Now, all I need, I believe, is the horizantal final velocity and then I can use a^2 + b^2= c^2 to get the hypotenuse of the velocity at the edge of the incline. However, I can't develop a way to get that. For horizontal I discovered that the acceleration is 0 and the time is equal to that of the verticle: 6.59. Is there even a way to get the horizontal final velocity??? Or perhaps I'm doing this the long way?

Also, for part C, I believe that once I have the velocity, part C will simplify, for I can just find the time over the entire jump (set verticle final to 0 to find halfway time, then double it- time equals each other). Then I'd have enough information to find the total distance from start to finish. All I'd have to do is subtract the delta-x from the horizontal in the first 12 seconds.

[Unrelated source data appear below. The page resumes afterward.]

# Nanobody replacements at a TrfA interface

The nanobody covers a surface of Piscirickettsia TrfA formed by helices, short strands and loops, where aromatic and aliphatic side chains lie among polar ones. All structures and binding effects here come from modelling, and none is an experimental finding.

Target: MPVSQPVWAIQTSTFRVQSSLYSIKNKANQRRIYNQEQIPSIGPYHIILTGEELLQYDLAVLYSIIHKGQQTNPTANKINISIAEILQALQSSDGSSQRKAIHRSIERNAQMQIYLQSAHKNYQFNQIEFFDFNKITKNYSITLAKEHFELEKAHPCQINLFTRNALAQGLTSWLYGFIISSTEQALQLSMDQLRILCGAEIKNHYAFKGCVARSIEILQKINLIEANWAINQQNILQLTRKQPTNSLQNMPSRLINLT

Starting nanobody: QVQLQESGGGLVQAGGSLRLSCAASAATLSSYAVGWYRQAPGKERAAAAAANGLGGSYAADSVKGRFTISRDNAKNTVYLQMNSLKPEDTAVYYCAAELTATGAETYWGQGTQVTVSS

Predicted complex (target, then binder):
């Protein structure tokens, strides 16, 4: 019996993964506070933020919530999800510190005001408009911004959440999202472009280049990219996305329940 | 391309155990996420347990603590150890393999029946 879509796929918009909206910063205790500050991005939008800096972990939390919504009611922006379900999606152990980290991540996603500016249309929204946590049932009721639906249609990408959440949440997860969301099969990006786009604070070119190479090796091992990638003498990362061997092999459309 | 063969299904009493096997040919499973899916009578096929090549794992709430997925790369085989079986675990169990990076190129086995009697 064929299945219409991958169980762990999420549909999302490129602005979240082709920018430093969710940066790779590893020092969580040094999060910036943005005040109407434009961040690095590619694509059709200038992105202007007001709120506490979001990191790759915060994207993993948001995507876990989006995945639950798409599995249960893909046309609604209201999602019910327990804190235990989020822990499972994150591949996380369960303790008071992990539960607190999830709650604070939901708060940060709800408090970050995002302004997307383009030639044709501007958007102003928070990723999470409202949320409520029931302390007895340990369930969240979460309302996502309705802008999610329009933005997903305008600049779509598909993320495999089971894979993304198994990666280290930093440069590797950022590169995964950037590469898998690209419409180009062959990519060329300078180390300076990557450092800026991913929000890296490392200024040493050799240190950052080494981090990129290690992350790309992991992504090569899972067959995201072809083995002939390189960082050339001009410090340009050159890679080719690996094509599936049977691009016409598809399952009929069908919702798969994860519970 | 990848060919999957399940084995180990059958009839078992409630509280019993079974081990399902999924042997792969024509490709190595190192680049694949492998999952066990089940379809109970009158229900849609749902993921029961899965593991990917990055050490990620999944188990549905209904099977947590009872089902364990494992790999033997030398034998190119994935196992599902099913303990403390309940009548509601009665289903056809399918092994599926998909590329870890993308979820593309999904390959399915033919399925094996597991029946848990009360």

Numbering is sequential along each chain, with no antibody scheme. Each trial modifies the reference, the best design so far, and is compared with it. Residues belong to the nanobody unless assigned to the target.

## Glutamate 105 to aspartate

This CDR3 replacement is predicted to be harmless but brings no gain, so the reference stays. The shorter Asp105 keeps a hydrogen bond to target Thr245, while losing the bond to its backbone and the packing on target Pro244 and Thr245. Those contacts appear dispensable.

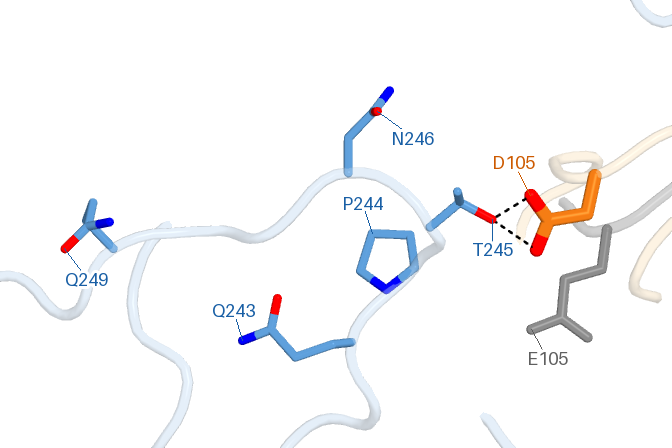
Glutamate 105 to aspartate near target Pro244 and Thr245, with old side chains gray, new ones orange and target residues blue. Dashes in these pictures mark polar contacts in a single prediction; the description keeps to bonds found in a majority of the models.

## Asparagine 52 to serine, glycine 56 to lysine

But I can only find that if I have the velocity. How can I find it?

~Phoenix

2. Sep 25, 2008

### alphysicist

Hi Phoenixtears,

I might be misunderstanding you, but this does not look right to me. You said this was for the vertical direction, and so the vertical displacement is 50m. However, the acceleration is not 2.3m/s2 in the vertical direction--it's 2.3m/s2 up (along) the incline.

For the motion on the incline, it's one dimensional motion (along a straight line), so you don't need to break it up into horizontal and vertical components.

Since you know the total velocity at the top of the incline is 10 degrees above the horizontal, as soon as you find one of the sides of the velocity triangle you can find the others using trigonometry.

(However, the acceleration is not zero in the horizontal direction.)

I think a picture would really help here. Are you looking for the horizontal distance from his starting point (at the beginning of the incline) or his launch point (at the end of the incline)?

Also, it does not sound to me like he will be landing at the same height that he left the incline at. (He hits the ground 50m below the top of the incline, right?) If so, then you cannot just double the time to reach the highest point, because the way down (from highest point to ground) is a longer path than the way up (from top of incline to highest point).